Could you restate the entries below word for word?

• _Records to use_
'''

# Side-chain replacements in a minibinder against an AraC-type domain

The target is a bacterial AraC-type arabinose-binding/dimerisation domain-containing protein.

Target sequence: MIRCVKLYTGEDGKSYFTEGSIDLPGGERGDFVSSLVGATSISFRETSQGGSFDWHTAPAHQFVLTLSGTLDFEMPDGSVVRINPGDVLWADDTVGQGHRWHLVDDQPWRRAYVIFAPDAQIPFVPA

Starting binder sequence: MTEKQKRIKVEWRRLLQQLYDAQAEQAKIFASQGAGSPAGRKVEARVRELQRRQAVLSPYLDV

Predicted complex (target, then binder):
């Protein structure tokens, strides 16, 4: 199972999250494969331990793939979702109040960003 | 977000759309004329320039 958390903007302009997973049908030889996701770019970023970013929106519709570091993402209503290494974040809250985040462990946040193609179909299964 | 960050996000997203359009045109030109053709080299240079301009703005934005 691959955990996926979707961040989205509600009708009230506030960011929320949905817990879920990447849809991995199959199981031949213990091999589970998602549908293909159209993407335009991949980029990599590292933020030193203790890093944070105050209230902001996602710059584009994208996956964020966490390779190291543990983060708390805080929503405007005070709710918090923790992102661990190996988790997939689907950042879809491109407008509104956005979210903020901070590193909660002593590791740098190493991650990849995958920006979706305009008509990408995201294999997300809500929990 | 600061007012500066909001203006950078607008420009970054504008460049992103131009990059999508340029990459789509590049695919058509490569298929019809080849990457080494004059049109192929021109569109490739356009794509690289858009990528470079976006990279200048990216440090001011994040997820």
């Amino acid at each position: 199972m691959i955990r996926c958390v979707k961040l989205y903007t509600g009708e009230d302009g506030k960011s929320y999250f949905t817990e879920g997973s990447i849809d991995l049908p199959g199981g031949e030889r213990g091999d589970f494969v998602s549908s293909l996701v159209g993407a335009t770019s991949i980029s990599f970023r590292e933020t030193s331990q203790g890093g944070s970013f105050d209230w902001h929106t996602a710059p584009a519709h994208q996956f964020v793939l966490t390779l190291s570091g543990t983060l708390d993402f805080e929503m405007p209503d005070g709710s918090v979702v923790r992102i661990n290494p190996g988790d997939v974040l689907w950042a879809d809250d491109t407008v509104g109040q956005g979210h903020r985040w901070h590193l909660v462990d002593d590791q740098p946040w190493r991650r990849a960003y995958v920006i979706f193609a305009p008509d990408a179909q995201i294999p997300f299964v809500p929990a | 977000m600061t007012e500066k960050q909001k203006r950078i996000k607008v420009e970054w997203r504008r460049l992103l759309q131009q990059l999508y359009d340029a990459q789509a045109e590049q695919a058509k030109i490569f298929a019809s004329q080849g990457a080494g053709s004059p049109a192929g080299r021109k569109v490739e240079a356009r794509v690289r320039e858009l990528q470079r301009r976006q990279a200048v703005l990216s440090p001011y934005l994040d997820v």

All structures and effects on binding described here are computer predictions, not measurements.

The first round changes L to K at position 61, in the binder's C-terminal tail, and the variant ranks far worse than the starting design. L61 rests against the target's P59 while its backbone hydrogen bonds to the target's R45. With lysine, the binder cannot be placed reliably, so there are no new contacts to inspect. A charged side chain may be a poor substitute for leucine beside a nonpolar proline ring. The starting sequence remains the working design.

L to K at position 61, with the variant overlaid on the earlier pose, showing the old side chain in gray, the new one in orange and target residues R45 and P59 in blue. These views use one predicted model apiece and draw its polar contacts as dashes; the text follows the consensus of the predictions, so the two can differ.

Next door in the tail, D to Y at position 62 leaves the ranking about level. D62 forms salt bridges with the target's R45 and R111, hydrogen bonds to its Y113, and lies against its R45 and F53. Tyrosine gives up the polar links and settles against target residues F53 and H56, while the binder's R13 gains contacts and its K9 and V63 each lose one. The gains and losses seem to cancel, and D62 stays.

'''

• _Task response_
# Side-chain replacements in a minibinder against an AraC-type domain

The target is a bacterial AraC-type arabinose-binding/dimerisation domain-containing protein.

Target sequence: MIRCVKLYTGEDGKSYFTEGSIDLPGGERGDFVSSLVGATSISFRETSQGGSFDWHTAPAHQFVLTLSGTLDFEMPDGSVVRINPGDVLWADDTVGQGHRWHLVDDQPWRRAYVIFAPDAQIPFVPA

Starting binder sequence: MTEKQKRIKVEWRRLLQQLYDAQAEQAKIFASQGAGSPAGRKVEARVRELQRRQAVLSPYLDV

Predicted complex (target, then binder):
């Protein structure tokens, strides 16, 4: 199972999250494969331990793939979702109040960003 | 977000759309004329320039 958390903007302009997973049908030889996701770019970023970013929106519709570091993402209503290494974040809250985040462990946040193609179909299964 | 960050996000997203359009045109030109053709080299240079301009703005934005 691959955990996926979707961040989205509600009708009230506030960011929320949905817990879920990447849809991995199959199981031949213990091999589970998602549908293909159209993407335009991949980029990599590292933020030193203790890093944070105050209230902001996602710059584009994208996956964020966490390779190291543990983060708390805080929503405007005070709710918090923790992102661990190996988790997939689907950042879809491109407008509104956005979210903020901070590193909660002593590791740098190493991650990849995958920006979706305009008509990408995201294999997300809500929990 | 600061007012500066909001203006950078607008420009970054504008460049992103131009990059999508340029990459789509590049695919058509490569298929019809080849990457080494004059049109192929021109569109490739356009794509690289858009990528470079976006990279200048990216440090001011994040997820």
């Amino acid at each position: 199972m691959i955990r996926c958390v979707k961040l989205y903007t509600g009708e009230d302009g506030k960011s929320y999250f949905t817990e879920g997973s990447i849809d991995l049908p199959g199981g031949e030889r213990g091999d589970f494969v998602s549908s293909l996701v159209g993407a335009t770019s991949i980029s990599f970023r590292e933020t030193s331990q203790g890093g944070s970013f105050d209230w902001h929106t996602a710059p584009a519709h994208q996956f964020v793939l966490t390779l190291s570091g543990t983060l708390d993402f805080e929503m405007p209503d005070g709710s918090v979702v923790r992102i661990n290494p190996g988790d997939v974040l689907w950042a879809d809250d491109t407008v509104g109040q956005g979210h903020r985040w901070h590193l909660v462990d002593d590791q740098p946040w190493r991650r990849a960003y995958v920006i979706f193609a305009p008509d990408a179909q995201i294999p997300f299964v809500p929990a | 977000m600061t007012e500066k960050q909001k203006r950078i996000k607008v420009e970054w997203r504008r460049l992103l759309q131009q990059l999508y359009d340029a990459q789509a045109e590049q695919a058509k030109i490569f298929a019809s004329q080849g990457a080494g053709s004059p049109a192929g080299r021109k569109v490739e240079a356009r794509v690289r320039e858009l990528q470079r301009r976006q990279a200048v703005l990216s440090p001011y934005l994040d997820v």

All structures and effects on binding described here are computer predictions, not measurements.

The first round changes L to K at position 61, in the binder's C-terminal tail, and the variant ranks far worse than the starting design. L61 rests against the target's P59 while its backbone hydrogen bonds to the target's R45. With lysine, the binder cannot be placed reliably, so there are no new contacts to inspect. A charged side chain may be a poor substitute for leucine beside a nonpolar proline ring. The starting sequence remains the working design.

L to K at position 61, with the variant overlaid on the earlier pose, showing the old side chain in gray, the new one in orange and target residues R45 and P59 in blue. These views use one predicted model apiece and draw its polar contacts as dashes; the text follows the consensus of the predictions, so the two can differ.

Next door in the tail, D to Y at position 62 leaves the ranking about level. D62 forms salt bridges with the target's R45 and R111, hydrogen bonds to its Y113, and lies against its R45 and F53. Tyrosine gives up the polar links and settles against target residues F53 and H56, while the binder's R13 gains contacts and its K9 and V63 each lose one. The gains and losses seem to cancel, and D62 stays.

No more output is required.